The world needs to go green, and of course, this also includes industry. However, this will be a major challenge for a sector that has been accustomed to using fossil fuels for many decades and is responsible for nearly one-third of the world's emissions of CO2. Sitting back and doing nothing is out of the question, and even without the intense societal pressure to take action it would still not be a viable option. At TAUW, we are working hard to go green and we believe that industrial firms need to pay more attention to this issue than ever before. Why? Read on for our explanation of three key reasons.
The industrial sector is facing the substantial challenge of going green. For example, industry must be climate neutral by 2050, although the demand for industrial basic products will remain. Furthermore, by 2030, emissions of greenhouse gases must have been cut by at least 55% (compared to levels in 1990). How can industrial firms implement circularity and sustainability and how can you ensure that your business premises are made climate-proof and future-proof? In this series of blogs, our experts will examine a whole range of issues such as these. This first blog addresses the urgency to start going green now.
We have observed that the authorities are no longer the only parties who evaluate industrial manufacturing processes. The continued existence of our industrial clients is dependent on far more than just environmental and safety agreements with regulatory bodies, and social actors have more influence now than ever before. In short, this means that the industrial sector must do more than simply colour within the lines in order to satisfy the man on the street. Companies must be able to explain to society (as well as their shareholders) exactly what they do and show that they are doing their best to reduce their impact on the environment. Ultimately, it is society that determines what is acceptable, as was highlighted by recent examples involving 3M, Shell and Tata Steel.
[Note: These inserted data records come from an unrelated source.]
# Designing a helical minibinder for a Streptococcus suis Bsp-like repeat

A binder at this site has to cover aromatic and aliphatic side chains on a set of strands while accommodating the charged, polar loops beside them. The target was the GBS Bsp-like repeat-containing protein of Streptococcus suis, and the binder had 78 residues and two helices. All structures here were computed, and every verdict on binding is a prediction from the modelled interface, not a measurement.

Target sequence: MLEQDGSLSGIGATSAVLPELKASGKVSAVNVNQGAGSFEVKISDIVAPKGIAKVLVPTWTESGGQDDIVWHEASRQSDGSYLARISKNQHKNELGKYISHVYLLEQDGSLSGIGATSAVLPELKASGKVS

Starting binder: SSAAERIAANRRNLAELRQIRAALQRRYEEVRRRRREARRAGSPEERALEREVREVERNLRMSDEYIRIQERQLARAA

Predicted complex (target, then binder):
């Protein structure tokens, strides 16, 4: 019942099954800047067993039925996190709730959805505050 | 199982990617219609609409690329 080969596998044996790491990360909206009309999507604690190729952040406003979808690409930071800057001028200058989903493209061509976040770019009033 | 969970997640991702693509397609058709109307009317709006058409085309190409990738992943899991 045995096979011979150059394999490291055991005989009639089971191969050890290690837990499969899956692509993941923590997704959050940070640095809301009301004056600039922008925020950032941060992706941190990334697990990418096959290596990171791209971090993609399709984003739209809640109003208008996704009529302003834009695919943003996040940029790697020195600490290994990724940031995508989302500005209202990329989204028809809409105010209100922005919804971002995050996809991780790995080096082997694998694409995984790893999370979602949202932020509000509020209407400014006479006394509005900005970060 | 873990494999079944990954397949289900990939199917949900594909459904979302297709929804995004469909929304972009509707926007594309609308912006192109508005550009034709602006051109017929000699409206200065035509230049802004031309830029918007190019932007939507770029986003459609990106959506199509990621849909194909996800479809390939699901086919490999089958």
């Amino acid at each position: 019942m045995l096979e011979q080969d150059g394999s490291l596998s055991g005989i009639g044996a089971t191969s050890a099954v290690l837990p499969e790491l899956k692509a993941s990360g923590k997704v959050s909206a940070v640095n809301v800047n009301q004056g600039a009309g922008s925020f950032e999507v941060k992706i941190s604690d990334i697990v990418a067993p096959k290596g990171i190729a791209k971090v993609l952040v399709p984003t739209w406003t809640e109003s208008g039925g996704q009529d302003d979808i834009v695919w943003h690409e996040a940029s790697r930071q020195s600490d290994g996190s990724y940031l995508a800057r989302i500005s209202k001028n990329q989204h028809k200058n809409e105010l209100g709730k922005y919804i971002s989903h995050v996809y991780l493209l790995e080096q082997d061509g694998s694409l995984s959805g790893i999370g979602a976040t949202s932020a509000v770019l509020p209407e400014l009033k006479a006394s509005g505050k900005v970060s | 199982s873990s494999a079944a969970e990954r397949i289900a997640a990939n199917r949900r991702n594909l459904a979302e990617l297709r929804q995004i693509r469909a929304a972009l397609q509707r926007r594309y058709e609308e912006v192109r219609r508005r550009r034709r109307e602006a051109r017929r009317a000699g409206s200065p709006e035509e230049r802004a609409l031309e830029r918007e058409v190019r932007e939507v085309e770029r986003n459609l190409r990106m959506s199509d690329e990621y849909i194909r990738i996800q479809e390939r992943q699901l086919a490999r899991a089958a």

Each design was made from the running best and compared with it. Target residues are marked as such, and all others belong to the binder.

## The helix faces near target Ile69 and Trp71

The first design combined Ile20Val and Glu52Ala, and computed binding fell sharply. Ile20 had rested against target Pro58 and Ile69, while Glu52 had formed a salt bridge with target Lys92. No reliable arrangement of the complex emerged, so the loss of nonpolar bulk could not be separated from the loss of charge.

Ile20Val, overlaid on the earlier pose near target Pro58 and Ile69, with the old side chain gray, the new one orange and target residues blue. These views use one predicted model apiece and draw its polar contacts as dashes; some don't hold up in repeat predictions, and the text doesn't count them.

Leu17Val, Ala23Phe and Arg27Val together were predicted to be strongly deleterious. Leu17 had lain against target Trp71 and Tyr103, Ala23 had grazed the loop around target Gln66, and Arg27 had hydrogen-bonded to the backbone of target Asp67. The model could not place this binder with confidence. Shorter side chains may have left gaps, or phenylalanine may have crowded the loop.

This is a long-term process, and in the future, you will see the authorities adopting an alternative and stricter approach, particularly for traditional industries such as oil, gas and metal.
In addition to pressure from society to go green, substantial pressure is being applied by enforcement measures. More and more rules are being implemented, and they are getting increasingly strict. These rules, which apply to both old and new industries, are part of the European Green Deal: an EU-wide initiative to promote change that is both metaphorically and literally sustainable. The goal of the Green Deal is to transform the European Union into a modern, resource-efficient and competitive economy. We have linked arms across national borders to meet these international obligations together and ultimately, all companies will have to comply with these European sustainability standards and targets. Although the specific restrictions and permitted usage levels concerning resources, auxiliary materials, waste and emissions are not yet clear and it is not yet certain how these standards will translate into requirements for products, companies and licences, the rough outline and the general direction are clear enough for businesses to anticipate.
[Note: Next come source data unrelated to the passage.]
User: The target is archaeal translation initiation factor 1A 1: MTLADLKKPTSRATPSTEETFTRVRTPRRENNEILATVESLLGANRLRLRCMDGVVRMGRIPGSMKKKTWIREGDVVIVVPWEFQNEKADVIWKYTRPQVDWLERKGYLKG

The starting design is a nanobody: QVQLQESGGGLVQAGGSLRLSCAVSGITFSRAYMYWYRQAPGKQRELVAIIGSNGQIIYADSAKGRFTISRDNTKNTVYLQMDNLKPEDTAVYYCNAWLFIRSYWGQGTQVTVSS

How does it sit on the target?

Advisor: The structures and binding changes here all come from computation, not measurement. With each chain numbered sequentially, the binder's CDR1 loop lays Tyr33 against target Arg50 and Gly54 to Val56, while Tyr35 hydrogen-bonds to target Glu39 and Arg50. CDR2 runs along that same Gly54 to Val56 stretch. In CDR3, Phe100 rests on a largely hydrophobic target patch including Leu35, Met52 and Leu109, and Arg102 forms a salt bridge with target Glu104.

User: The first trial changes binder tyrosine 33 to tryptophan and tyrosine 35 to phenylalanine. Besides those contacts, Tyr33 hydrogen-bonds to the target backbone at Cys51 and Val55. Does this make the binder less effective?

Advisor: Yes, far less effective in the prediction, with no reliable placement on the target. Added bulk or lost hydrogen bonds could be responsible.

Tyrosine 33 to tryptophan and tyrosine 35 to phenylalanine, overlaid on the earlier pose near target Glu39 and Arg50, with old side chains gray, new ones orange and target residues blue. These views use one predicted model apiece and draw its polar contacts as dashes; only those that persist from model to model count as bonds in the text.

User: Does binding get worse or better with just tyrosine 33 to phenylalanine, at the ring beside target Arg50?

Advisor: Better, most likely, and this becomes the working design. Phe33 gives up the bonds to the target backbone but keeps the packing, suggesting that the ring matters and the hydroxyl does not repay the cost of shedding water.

It may sound extreme, but it's simply the reality of the situation. Companies that fail to change will ultimately go bust as a result of the tougher government measures, increasing social pressure and stricter rules. Industries will have to pay greater attention to this issue than ever before and to guarantee future success, you will have to go over and above simple 'compliance'. You will have to accelerate the process of electrification or the implementation of hydrogen to meet your energy needs, and in order to reduce emissions, you will have to establish minimisation obligations that exceed the minimum levels stipulated by law. In the next few years, environmental and monitoring data will be extensively linked in order to enable one-to-one comparison of performance at the European level. Of course, this will be done gradually and the biggest companies will be first to act. Diverting operations to ports in Antwerp or Romania in order to take advantage of fewer regulations will no longer be an option. The industrial sector must actively map out all possible risks involved throughout the entire life cycle of their production process and take action to reduce them to the greatest extent possible. If they fail to do so, then they will be hit with more restrictions than ever before, they will no longer be permitted to take out loans, they will miss out on innovation grants and ultimately they will no longer be able to keep their heads above water (and given the rising sea levels, this could literally be the case if the industrial sector does nothing).
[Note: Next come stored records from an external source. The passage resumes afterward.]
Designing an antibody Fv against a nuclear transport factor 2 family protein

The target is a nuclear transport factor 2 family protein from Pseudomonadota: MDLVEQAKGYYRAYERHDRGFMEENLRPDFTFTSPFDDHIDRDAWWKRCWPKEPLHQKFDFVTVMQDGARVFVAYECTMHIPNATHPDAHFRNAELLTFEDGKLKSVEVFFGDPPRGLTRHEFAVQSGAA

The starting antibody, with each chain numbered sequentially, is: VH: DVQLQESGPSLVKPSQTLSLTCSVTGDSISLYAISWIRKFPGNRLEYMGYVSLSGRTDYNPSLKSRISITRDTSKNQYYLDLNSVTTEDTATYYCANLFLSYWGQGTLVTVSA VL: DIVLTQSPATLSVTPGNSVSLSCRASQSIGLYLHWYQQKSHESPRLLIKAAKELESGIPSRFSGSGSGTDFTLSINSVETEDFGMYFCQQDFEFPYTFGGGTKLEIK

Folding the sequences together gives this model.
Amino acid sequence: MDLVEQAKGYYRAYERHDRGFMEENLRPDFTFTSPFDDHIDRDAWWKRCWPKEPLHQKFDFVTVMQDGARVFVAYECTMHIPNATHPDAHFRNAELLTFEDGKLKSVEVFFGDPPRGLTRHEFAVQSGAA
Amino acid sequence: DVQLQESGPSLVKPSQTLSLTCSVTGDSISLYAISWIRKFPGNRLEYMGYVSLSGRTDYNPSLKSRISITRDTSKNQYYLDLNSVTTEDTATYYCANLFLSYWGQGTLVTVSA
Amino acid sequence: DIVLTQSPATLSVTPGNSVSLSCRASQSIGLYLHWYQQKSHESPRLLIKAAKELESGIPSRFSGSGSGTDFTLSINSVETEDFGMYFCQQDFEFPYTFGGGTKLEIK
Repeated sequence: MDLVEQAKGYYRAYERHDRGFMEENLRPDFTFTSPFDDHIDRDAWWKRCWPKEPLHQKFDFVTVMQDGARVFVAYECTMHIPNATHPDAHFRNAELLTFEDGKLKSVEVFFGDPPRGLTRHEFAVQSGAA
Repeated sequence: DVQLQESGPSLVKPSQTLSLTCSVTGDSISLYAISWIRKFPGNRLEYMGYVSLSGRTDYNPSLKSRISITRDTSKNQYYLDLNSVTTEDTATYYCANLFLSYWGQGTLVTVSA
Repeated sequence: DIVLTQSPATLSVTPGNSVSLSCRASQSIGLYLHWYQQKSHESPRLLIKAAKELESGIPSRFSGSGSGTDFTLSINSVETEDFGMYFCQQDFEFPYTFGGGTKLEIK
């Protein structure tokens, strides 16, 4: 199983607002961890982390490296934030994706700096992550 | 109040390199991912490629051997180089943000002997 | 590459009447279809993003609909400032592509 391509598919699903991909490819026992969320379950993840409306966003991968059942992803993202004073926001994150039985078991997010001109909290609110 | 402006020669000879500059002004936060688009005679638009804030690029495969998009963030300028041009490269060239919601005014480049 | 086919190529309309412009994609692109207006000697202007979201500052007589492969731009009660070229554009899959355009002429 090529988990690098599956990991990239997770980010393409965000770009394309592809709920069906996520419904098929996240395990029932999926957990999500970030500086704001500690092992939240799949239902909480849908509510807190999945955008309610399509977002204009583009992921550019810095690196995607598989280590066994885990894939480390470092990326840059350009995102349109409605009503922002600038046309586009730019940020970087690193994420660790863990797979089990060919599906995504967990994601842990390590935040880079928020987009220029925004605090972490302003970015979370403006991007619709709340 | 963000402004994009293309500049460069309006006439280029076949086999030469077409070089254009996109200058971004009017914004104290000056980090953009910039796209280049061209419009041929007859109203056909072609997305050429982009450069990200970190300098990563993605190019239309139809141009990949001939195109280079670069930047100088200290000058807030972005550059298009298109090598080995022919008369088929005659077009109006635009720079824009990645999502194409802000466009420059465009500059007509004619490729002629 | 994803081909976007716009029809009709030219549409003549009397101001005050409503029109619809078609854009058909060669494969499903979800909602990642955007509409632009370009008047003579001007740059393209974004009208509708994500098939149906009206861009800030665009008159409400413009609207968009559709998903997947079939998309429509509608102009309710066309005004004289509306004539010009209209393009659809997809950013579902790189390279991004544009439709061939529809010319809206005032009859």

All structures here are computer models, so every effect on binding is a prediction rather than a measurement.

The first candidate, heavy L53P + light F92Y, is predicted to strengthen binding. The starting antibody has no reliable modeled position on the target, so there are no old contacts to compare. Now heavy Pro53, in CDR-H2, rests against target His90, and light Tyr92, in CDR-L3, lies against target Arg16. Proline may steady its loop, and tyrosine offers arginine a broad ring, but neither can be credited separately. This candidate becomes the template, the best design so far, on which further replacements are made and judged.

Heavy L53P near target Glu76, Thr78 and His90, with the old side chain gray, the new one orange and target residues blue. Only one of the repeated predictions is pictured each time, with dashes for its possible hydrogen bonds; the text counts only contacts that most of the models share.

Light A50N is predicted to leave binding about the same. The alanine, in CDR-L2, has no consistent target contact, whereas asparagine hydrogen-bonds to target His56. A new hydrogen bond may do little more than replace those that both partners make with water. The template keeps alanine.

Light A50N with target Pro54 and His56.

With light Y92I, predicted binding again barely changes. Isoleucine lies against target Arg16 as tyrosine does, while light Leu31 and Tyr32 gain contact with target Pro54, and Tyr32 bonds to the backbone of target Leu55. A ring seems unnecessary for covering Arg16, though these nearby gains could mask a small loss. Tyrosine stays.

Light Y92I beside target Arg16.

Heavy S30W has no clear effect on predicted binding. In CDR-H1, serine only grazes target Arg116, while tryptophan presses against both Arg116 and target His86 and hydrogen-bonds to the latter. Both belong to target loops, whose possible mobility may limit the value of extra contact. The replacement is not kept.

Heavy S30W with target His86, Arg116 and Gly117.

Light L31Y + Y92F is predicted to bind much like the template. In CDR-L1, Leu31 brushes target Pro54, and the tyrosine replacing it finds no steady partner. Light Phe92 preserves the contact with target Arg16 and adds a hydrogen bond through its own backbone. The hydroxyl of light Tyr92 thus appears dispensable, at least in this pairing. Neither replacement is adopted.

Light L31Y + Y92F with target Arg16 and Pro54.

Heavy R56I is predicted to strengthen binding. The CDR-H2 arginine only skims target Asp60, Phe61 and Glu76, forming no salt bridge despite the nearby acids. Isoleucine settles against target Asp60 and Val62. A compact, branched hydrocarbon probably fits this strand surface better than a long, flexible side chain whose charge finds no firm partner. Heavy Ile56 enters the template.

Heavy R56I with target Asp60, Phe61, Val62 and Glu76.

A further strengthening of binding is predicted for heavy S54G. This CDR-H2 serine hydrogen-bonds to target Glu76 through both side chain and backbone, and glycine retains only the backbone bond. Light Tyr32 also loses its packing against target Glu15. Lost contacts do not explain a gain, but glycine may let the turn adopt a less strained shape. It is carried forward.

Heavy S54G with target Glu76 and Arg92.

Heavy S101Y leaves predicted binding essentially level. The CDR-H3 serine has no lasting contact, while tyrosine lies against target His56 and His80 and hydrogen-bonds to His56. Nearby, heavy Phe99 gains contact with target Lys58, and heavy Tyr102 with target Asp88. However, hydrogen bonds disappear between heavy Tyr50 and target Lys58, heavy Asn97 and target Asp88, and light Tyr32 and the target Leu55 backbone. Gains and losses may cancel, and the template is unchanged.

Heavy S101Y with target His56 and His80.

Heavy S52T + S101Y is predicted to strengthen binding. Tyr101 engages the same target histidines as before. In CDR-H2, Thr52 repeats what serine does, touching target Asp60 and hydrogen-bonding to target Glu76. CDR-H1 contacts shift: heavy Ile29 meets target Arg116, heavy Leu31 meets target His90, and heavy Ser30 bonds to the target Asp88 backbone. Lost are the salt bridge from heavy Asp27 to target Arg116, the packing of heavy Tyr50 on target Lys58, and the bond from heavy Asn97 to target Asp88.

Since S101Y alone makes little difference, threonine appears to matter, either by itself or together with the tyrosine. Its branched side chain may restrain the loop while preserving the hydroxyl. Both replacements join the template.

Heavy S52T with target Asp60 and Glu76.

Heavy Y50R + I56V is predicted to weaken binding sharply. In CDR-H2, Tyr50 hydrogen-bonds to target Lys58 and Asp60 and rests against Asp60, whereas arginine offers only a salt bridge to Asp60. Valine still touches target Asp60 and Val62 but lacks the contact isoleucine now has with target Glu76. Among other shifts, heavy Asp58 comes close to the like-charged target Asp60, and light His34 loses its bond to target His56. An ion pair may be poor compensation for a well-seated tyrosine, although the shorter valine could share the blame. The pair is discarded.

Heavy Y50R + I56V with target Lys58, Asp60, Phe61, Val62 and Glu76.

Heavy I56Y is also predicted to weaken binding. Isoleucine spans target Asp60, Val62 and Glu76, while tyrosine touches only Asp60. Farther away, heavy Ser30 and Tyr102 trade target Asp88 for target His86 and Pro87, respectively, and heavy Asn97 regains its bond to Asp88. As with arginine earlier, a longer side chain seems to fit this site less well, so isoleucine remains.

In short, the industrial sector has its work cut out. We're not saying it will be easy and the challenges are clear for all to see. How can I change my production locations? Which alternative resources and energy sources can I use? How can I decontaminate polluted sites? How much will it cost? These are all tough questions that the industrial sector will have to answer in the years to come and we will address all of these issues in greater detail in the subsequent blogs in this series.